Letting Go of Control

#SundayCoffee #Lectionary

Letting go of control.
This is probably the hardest thing for us humans to do. For me, it’s not necessarily the power to control outcomes — I’ve lived long enough to know that that is an illusion. For me, it’s making sense of things, the “why” of it all. If I can understand the reason, the operating principals, I can somehow align my life accordingly, and therefore have some degree of safety and stability.

Control is also closely tied with expectations. Like, if I know how something is *supposed* to work, and I plan my actions accordingly, I *should* be able to expect certain outcomes.

Yeah … not so much. Life really doesn’t work that way.

This week’s gospel lectionary reading focuses on Jesus’s famous words about taking up one’s cross to follow him. It has traditionally been understood in a sense of self-denial, not building a life completely centered around one’s own ambitions and desires, and putting God’s priorities first. True enough. It is also understood, in context of the passage, to refer to earthly means of acquiring power. The passage reads that Jesus is telling his close group of friends that he is about to be condemned by religious leaders, endure great suffering, and be put to death. But he would rise after 3 days. They didn’t know exactly what he meant, but this did not line up at all with their expectations.

They were following this guy because he performed miracles and had some amazing insights into the mind and heart of God. They fully expected Jesus, after he finished his course in spirituality and ethics, to storm the Temple, kick out the establishment, raise an army of patriots and zealots, kick some Roman ass, and set up an independent Jewish Kingdom that would last forever. This death and defeatist talk didn’t fit that scenario. And Peter wasn’t having it. Probably voicing the reservations of all the disciples, Peter confronts Jesus and tells him to stop talking that way.

And Jesus’s infamous response: “Get thee behind me, Satan! For you are setting your mind not on divine things but on human things.”

It is certainly true that Jesus was speaking specifically about all their political expectations. They knew what they all wanted, what they felt their Scriptures pointed to and guaranteed. And Jesus was pouring cold water on all that.

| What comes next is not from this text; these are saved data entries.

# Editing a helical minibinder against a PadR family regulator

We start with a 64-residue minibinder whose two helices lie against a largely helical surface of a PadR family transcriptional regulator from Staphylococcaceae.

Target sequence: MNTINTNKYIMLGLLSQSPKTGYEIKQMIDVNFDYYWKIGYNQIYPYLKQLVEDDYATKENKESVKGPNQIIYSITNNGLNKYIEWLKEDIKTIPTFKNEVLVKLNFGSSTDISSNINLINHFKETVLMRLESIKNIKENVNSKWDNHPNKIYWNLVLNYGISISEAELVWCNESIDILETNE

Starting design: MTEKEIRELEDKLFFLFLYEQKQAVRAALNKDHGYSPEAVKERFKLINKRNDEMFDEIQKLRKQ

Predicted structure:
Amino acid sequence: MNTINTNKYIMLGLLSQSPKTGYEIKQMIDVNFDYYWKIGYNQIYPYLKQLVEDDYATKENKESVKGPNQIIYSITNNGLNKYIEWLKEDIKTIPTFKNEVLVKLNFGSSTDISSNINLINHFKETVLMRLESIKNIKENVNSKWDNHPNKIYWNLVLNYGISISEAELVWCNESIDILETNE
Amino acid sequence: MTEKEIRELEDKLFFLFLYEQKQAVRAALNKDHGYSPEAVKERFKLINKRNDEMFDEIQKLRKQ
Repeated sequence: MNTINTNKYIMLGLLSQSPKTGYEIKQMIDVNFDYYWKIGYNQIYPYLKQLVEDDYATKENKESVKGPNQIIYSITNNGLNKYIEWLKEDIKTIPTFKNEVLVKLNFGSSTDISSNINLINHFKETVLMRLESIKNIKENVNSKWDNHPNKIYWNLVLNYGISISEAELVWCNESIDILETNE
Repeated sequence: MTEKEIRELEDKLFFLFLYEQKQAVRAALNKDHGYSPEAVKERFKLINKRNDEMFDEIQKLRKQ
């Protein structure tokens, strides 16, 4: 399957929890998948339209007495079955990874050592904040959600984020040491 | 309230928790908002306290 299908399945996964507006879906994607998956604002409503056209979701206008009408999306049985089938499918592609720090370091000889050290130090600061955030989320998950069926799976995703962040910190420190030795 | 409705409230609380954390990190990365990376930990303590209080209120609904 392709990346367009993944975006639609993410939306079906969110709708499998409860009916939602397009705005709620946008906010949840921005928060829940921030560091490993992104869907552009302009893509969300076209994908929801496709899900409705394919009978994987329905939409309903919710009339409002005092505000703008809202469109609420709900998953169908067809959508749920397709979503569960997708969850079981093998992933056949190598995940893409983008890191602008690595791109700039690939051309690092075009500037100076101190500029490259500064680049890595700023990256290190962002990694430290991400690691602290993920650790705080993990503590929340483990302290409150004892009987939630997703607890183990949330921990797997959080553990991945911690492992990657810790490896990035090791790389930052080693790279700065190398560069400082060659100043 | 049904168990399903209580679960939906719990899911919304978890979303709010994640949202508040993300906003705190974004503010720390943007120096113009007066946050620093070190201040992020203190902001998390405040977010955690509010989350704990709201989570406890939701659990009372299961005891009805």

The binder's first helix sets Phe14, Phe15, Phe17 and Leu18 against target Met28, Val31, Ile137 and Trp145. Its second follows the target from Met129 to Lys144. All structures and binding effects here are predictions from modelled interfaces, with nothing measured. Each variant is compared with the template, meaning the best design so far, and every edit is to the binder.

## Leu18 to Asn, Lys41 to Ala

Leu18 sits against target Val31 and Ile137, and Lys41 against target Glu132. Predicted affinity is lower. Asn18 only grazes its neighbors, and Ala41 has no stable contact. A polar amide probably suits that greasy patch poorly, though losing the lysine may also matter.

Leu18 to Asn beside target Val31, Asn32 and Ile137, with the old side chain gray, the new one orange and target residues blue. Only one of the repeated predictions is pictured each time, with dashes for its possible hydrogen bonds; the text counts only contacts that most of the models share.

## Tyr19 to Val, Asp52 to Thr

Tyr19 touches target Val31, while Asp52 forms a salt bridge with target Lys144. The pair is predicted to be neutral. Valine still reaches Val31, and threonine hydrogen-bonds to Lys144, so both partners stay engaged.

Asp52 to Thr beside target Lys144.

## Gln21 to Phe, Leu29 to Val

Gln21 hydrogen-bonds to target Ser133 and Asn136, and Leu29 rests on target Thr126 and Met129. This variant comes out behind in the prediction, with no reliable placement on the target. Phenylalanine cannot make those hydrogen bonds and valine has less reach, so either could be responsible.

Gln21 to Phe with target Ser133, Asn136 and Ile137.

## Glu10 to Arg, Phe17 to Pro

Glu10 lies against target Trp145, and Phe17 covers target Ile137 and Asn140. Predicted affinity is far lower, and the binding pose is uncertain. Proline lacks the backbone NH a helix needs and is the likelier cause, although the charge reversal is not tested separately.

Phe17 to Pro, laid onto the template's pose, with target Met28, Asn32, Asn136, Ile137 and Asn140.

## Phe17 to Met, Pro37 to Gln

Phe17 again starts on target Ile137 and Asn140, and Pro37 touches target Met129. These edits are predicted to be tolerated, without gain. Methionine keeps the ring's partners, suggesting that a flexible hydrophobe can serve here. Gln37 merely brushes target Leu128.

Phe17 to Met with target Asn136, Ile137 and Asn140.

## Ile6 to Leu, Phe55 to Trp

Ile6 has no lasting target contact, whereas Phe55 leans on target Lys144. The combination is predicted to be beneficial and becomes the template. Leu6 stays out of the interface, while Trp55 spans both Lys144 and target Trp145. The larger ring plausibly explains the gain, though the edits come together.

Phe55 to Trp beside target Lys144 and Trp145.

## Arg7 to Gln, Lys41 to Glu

In this context, “denying oneself and taking up one’s cross” refers to letting go of their grip on the future. It meant letting go of the direction they’d set for their lives. Their dreams. Their plans. Their planned outcome.

Jesus is saying, life — especially life lived God’s way — doesn’t work as planned.

“Whoever wants to save their life will lose it, and those who lose their life for my sake, and for the sake of the gospel, will save it. For what will it profit them to gain the whole world and forfeit their life? Indeed, what can they give in return for their life?”

Life — a rich, fulfilling, and God-inspired life — is bigger than our plans, richer than our imaginations.

Holding on to our expectations, our plans of how things are supposed to work out — whether plans for social justice or political change, or personal aspirations about what our life is supposed to look like — will only hold us back. Holding on too tightly to our dreams will only stifle the dynamic life that is waiting for us. Life, at least in the God-flow of things, can’t be predicted or planned. It can’t be set in stone. It is fluid. It is, as Jesus described the life in the Spirit, like the wind. It blows where it will. And where it comes from and where it is going, no one really knows.

This is a difficult way to live a life. And impossible to plan a life around. One has to be willing to let go of plans, ambitions, even life-long desires. And just step into God’s flow. “Okay, God. I want to be part of your movement. I want to be part of what you’re doing. I want to be like you, to live like you and love like you.”

Cuz here’s the thing: Life seldom works out the way we plan, or even the way we dream. Ask Peter and the other disciples. The death of their messiah was not at all what they signed up for. But that was the divine plan. That was the path that would revolutionize the way people understood the heart of God and the true path of humanity. It would, in fact, revolutionize humanity — if we could get in line with it.

Here’s my takeaway. We all make plans. That seems pretty basic to human nature. But the key is to hold those plans loosely. Don’t imagine you’re in control — because life will quickly show you that you are not. If you wanna follow the path of God, to “find your life,” you gotta be willing to switch priorities, adopt values inspired by the Spirit, values that don’t put you at the center. You gotta let go of control. The alternative is to follow our own agendas, and in the end, find that we missed it after all.